La regina degli autori della televisione italiana. Irene Ghergo ha conosciuto tutte le personalità più importanti del piccolo schermo e la sua penna ha firmato trasmissioni di successo.
Al Corriere della Sera, Ghergo non batte ciglio nel dire che il programma di interviste più visto della tv, Belve, è di fatto una sua creatura nata da nel modo più semplice possibile: “Al telefono con Francesca Fagnani. “Chiamalo così, fai una cosa diversa”, e in effetti si è rivelata una delle trasmissioni più accattivanti degli ultimi anni, in grado di catalizzare l’attenzione del pubblico, soprattutto dopo il passaggio in Rai1, sulla seconda rete.

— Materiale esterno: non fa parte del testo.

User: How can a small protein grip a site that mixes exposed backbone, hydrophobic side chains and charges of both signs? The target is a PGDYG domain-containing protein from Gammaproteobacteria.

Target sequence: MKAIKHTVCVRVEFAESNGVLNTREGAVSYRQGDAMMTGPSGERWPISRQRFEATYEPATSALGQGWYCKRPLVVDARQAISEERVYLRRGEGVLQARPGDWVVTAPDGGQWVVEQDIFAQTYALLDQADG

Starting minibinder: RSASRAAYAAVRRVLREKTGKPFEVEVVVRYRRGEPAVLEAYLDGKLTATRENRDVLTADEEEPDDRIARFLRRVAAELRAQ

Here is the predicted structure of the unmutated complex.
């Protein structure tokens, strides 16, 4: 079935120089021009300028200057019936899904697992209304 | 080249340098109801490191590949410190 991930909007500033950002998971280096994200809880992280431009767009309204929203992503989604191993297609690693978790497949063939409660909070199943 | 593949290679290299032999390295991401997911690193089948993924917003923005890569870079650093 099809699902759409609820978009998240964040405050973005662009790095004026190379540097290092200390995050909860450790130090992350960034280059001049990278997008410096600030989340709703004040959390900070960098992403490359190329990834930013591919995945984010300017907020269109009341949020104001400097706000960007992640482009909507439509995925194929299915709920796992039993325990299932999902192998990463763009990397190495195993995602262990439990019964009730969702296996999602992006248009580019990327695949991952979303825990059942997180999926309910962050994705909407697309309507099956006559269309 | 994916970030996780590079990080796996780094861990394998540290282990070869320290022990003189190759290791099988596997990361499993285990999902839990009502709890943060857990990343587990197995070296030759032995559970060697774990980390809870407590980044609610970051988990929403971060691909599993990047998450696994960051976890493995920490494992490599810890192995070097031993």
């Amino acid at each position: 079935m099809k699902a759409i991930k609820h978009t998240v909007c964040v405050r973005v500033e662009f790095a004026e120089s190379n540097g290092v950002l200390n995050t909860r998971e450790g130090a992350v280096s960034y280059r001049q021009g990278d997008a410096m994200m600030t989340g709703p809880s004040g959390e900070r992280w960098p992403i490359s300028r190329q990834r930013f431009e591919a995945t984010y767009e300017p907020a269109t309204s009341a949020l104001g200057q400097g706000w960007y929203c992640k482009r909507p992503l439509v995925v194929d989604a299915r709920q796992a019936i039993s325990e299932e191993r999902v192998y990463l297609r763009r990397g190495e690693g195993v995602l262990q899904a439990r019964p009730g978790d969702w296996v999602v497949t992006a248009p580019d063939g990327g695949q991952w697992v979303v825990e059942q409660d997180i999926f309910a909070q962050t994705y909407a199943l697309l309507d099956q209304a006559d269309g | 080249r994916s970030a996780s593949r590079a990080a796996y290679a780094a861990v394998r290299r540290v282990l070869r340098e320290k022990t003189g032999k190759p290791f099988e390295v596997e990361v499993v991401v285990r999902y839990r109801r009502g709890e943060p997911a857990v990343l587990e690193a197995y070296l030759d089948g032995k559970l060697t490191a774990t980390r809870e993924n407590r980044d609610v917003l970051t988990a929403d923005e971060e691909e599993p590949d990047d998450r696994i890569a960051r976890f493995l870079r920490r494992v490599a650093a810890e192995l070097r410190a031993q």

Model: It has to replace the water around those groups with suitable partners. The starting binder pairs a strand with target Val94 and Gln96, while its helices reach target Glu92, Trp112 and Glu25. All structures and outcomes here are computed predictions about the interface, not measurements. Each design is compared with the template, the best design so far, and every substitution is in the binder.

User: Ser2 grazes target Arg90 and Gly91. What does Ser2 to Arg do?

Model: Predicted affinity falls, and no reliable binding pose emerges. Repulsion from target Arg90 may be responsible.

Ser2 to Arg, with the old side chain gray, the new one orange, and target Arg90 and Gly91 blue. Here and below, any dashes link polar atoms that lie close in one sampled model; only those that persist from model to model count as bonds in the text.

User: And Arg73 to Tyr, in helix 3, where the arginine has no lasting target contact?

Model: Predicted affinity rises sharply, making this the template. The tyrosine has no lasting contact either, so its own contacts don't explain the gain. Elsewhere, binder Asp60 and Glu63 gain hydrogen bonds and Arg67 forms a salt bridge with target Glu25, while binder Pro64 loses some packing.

Tra i titoli da lei seguiti, Non è la Rai, a lei spettava gestire le ragazze: “Indisciplinate, si truccavano molto, venivano vestite come a Drive In, le mandavo a cambiarsi. Ambra avrebbe voluto i capelli lisci, glieli ho fatti tenere ricci. E ho scelto il look: cravatta, kilt e gilet”. E sulle accuse rivolte a Boncompagni di “essersi circondato di lolite”, Ghergo è imperturbabile: “Lo so che è difficile difenderlo, ma non ho mai visto una mano fuori posto”.

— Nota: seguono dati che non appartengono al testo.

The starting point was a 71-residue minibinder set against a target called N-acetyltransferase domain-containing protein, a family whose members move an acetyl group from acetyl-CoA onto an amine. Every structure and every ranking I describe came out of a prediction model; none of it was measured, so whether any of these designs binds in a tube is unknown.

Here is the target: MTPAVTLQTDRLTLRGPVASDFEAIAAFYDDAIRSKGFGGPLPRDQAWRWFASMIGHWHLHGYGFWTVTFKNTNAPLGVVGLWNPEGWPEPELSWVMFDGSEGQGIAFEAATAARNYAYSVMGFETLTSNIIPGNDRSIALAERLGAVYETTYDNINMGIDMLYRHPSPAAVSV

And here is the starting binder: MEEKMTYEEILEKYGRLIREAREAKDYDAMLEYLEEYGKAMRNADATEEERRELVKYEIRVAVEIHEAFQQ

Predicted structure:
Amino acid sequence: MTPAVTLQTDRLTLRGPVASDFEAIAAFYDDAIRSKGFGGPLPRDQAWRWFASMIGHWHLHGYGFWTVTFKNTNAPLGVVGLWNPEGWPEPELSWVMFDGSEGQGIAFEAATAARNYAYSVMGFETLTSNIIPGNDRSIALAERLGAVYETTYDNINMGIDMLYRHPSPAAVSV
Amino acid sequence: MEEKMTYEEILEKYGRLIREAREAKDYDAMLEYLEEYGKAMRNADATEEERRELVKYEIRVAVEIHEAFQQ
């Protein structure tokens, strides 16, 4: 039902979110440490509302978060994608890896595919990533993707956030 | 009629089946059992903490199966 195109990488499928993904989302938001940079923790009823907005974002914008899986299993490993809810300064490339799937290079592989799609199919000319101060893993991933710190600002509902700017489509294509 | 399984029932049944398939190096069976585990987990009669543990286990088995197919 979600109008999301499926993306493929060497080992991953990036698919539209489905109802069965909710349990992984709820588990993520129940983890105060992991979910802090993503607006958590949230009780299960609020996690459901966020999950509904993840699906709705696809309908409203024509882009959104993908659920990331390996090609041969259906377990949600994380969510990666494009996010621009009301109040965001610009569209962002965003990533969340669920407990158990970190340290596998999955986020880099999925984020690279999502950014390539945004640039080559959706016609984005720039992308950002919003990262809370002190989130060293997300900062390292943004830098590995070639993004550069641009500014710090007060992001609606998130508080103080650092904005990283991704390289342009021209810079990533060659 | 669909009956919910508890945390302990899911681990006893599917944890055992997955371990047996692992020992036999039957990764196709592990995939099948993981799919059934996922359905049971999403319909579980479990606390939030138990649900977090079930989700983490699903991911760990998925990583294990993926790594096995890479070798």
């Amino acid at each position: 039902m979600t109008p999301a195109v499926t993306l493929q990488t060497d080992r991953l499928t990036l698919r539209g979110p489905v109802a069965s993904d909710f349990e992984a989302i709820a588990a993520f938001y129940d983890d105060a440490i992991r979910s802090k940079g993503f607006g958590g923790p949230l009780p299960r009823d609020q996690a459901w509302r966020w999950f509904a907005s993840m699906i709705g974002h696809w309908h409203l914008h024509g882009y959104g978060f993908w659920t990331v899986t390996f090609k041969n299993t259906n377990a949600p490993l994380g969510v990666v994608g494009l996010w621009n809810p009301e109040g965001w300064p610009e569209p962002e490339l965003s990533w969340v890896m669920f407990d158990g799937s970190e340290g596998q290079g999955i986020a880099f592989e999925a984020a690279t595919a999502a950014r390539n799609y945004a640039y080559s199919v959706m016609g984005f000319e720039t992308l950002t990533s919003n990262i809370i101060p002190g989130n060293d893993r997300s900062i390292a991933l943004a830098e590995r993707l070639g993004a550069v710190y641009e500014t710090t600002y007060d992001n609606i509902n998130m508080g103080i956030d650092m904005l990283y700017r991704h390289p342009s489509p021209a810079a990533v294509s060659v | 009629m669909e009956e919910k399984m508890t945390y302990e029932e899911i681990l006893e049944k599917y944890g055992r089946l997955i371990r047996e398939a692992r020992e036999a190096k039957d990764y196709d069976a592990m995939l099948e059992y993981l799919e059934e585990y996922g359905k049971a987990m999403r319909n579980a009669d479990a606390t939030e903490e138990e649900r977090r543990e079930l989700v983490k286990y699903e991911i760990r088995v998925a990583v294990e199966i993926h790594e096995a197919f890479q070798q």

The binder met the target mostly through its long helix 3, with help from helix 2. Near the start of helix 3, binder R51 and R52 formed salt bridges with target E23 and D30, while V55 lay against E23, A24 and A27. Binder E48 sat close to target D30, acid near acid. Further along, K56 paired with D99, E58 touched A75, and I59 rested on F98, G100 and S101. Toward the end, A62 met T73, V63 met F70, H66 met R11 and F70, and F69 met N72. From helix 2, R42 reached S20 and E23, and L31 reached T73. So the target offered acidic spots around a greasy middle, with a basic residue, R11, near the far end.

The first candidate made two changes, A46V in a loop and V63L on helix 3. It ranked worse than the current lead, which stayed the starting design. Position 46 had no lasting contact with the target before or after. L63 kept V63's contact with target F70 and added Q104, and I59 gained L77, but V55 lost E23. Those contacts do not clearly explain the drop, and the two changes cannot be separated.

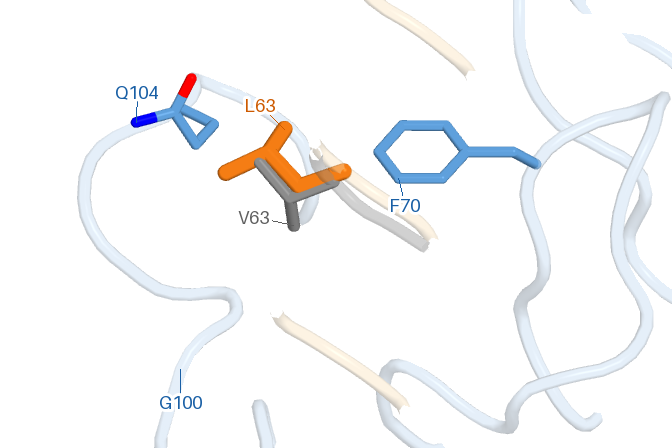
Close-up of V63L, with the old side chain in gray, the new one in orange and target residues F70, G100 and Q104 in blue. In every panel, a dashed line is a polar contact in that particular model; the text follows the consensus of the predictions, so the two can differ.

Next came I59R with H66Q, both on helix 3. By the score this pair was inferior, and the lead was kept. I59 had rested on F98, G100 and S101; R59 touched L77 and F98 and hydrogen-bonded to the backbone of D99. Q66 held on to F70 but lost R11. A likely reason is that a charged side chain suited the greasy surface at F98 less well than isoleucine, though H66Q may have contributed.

Ghergo è stata anche autrice del Grande Fratello, nei primi anni del reality, ma quando le si chiede di Alfonso Signorini non può fare a meno che provare un certo dispiacere per quanto gli è accaduto a seguito delle dichiarazioni di Fabrizio Corona nelle puntate di Falsissimo, che hanno fortemente minato la sua carriera, oltre che la sua immagine, con l’apertura di indagini da parte della Procura di Milano. Sul conto dell’ex direttore di Chi, nonché conduttore dell’edizione vip del reality di Canale 5, l’autrice ha dichiarato: “Un caro amico, un signore colto, un bravissimo conduttore. Non meritava quello che è capitato. Purtroppo sui social è stato un incosciente”.